Вопрос был задан прямо, и Джеральд даже смутился.
— Видишь ли, старина, — начал он неуверенно. — Я — твой друг и люблю тебя. К тому же я сейчас не в том положении, чтобы спорить с тобой. Боюсь, если ты меня ударишь, то я не смогу нанести ответный хук!
— Перестань паясничать! — рассмеялся Толли. — Бить я тебя точно не собираюсь! А потому отвечай по существу.
— А по существу, — после короткой паузы продолжил Джеральд, — все очень просто. Мелия — полная противоположность Джин. В одной — божественная простота, в другой — все искусственно и многосложно. Только не обижайся на меня! — поспешил он сгладить резкость оценки. — Ты же сам хотел услышать правду.
— А я и не обижаюсь! — ответил Толли серьезно.
В комнату вошла сиделка:
— Капитан Фэрфакс! К вам мисс Мелчестер!
Друзья переглянулись и расхохотались.
— Легка на помине! — воскликнул Толли. — Недаром говорят, помяни черта, а он тут как тут!
Джеральд с деланым изумлением округлил глаза:
— Толли! Пришла Мелия, а не черт!
Сиделка поправила подушку, взяла поднос и спросила:
— Так я приглашу ее?
— Конечно-конечно! — ответил Джеральд.
Мелия успела переодеться после лыжной прогулки. На ней было платье из темно-рубиновой шерсти и короткий жакет, отороченный соболем. Она была необыкновенно хороша. Войдя в комнату, Мелия одарила присутствующих своей фирменной улыбкой. Первая улыбка предназначалась Джеральду, вторую получил в подарок Толли. По мнению Мелии, такая улыбка такой девушки могла сделать любого мужчину самым счастливым человеком на свете.
— Джеральд, дорогой! Ну как ты? Я так волновалась за тебя! Какая жалость, что все так вышло! Мы — там, на солнце, а ты — здесь, запертый в четырех стенах.
— Солнца и здесь вполне хватает, — возразил ей Джеральд. — Утром мою кровать пододвигают к окну. Сегодня, например, я видел, как ты каталась на коньках. Так элегантно скользила по льду.
— Да? — удивленно округлила глаза Мелия. — Надо не забыть помахать тебе рукой, когда завтра снова выйду на лед.
— Это будет мило с твоей стороны!
Мелия бросила короткий взгляд на Толли, стоявшего в отдалении.

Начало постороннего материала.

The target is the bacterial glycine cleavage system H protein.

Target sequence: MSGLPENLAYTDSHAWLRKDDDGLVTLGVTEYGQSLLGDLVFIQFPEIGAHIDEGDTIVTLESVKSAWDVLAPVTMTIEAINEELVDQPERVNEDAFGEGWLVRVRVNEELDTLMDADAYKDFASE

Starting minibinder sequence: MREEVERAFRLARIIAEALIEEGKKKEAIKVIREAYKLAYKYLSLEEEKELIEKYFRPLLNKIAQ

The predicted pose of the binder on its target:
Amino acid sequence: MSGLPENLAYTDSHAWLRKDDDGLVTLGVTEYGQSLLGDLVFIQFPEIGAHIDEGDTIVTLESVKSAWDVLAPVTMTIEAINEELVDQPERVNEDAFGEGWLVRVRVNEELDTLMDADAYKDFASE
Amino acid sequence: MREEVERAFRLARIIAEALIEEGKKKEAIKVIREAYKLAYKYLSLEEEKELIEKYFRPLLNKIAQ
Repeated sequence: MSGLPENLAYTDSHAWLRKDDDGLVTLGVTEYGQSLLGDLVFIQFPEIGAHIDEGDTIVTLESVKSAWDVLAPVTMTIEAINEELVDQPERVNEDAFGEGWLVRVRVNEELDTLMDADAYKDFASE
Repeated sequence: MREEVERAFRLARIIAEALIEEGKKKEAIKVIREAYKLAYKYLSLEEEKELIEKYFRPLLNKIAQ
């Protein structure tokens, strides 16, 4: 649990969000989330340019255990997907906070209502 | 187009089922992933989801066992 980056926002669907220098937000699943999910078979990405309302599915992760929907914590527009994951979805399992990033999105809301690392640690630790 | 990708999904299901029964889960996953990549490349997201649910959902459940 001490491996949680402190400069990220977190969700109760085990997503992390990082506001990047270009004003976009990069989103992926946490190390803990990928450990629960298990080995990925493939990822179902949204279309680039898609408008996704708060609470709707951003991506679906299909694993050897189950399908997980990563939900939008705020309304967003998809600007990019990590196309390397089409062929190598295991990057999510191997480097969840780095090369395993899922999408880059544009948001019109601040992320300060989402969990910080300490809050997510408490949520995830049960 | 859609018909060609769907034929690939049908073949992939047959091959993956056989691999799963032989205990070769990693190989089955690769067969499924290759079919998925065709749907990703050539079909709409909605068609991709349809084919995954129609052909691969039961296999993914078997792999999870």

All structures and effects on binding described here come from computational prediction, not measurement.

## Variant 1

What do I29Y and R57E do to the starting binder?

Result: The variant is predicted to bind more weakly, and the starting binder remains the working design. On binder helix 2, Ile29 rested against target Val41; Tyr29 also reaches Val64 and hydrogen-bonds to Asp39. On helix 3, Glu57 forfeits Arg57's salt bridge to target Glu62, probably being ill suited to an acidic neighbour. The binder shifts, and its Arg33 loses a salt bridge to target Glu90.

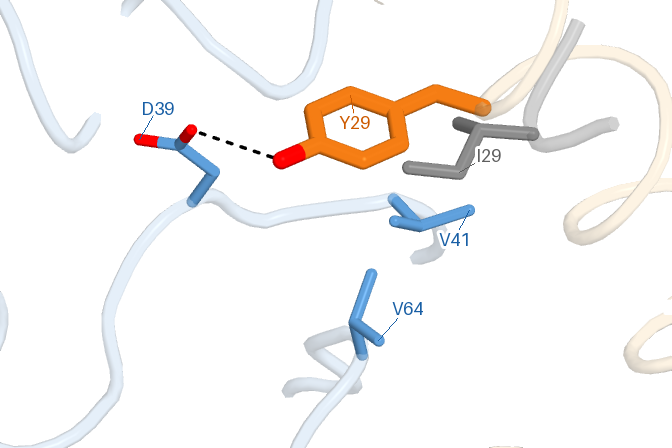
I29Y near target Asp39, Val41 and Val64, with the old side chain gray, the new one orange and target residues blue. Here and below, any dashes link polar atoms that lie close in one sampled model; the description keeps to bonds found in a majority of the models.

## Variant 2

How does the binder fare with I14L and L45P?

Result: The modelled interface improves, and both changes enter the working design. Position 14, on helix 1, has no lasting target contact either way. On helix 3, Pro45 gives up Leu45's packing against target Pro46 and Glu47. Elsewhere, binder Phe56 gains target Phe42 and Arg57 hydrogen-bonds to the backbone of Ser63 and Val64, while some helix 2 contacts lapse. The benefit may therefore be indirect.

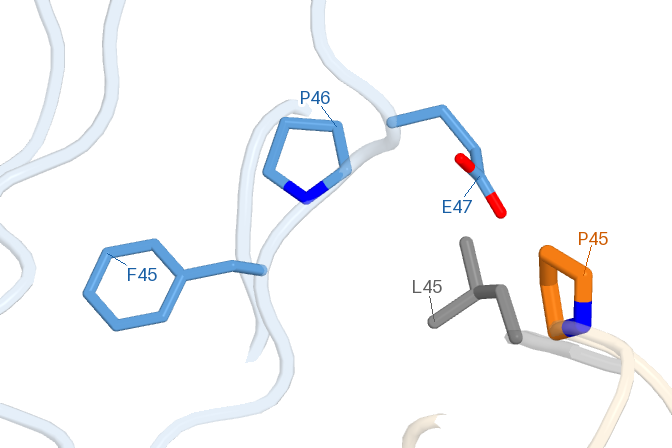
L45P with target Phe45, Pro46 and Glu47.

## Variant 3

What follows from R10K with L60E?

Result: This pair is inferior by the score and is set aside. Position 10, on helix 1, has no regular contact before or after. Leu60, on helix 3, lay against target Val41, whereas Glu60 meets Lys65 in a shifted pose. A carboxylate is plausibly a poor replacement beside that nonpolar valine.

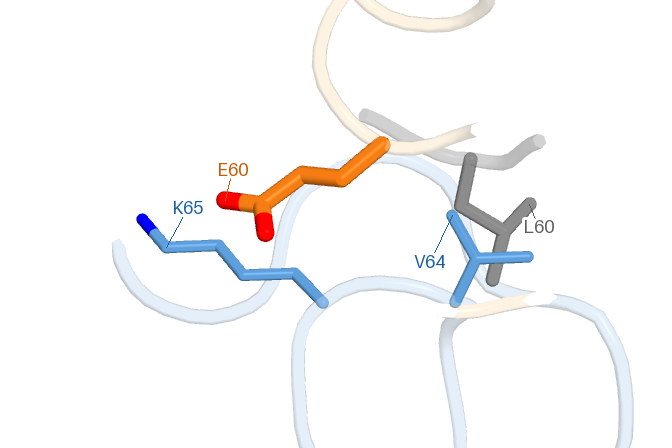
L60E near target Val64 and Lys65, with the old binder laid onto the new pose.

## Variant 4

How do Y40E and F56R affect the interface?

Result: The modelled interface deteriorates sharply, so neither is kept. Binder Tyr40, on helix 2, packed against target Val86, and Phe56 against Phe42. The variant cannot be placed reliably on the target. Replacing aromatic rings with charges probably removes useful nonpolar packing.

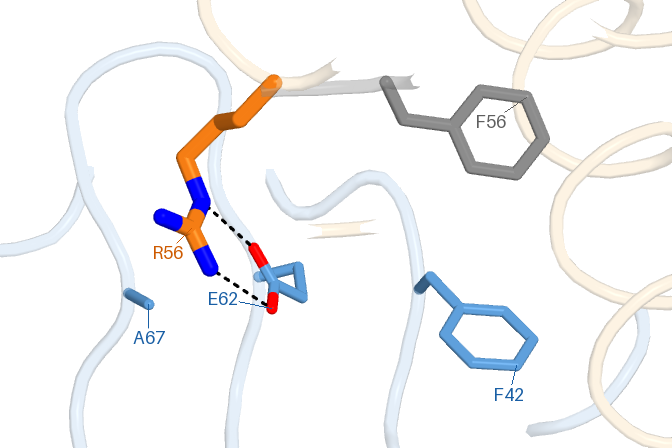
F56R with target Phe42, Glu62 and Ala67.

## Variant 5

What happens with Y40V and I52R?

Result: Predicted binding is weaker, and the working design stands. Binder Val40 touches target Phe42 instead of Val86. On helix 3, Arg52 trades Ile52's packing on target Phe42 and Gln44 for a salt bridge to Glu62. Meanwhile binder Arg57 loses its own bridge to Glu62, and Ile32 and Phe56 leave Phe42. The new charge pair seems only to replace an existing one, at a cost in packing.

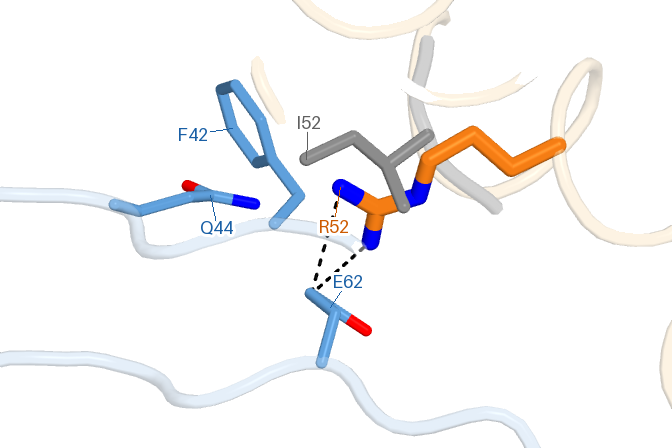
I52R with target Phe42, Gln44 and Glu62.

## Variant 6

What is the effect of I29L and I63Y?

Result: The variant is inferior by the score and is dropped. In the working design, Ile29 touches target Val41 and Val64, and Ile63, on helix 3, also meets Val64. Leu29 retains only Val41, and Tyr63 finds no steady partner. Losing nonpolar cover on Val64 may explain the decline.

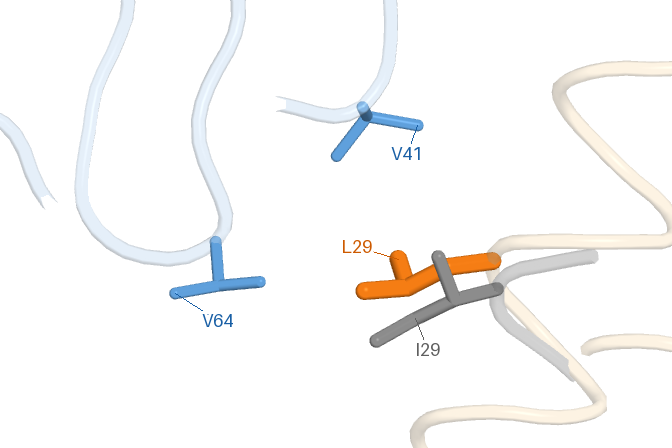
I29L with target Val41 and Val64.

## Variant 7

— Толли, ты не свозишь меня сегодня вечером на танцы в Сент-Мориц? Я пообещала друзьям, что присоединюсь к их компании в ресторане «Чеса-Виглия».
На какую-то долю секунды Мелии даже показалось, что Толли колеблется, но, наверное, ей и вправду это только показалось, потому что ответ был такой, какого она и ожидала:
— С удовольствием!
Толли не удивился, когда поздно вечером они с Мелией добрались до ресторана и, не обнаружив никакой компании приятелей, оказались за столиком одни. Старинная швейцарская таверна «Чеса-Виглия» во многом сохранила колорит минувших эпох, хотя и превратилась в модный ресторан. На втором этаже оборудовали огромный танцзал, расставив по периметру крохотные столики, застланные веселенькими скатертями. Сидя здесь, посетители могли не только наблюдать за танцующими парами, но и сами предаваться веселью.
Внизу размещался еще один зал: длинная, узкая комната с низкими потолками. Там танцплощадка была поменьше, поскольку вдоль боковых стенок тянулись отдельные кабинки, отгороженные друг от друга дубовыми панелями. В углу стоял рояль, за которым пианист самозабвенно наигрывал страстные мелодии, пробуждающие любовное томление. Здесь царил полумрак, откровенно провоцирующий интим. Мелия и Толли устроились в самом дальнем углу за небольшим столиком, покрытым клетчатой скатертью.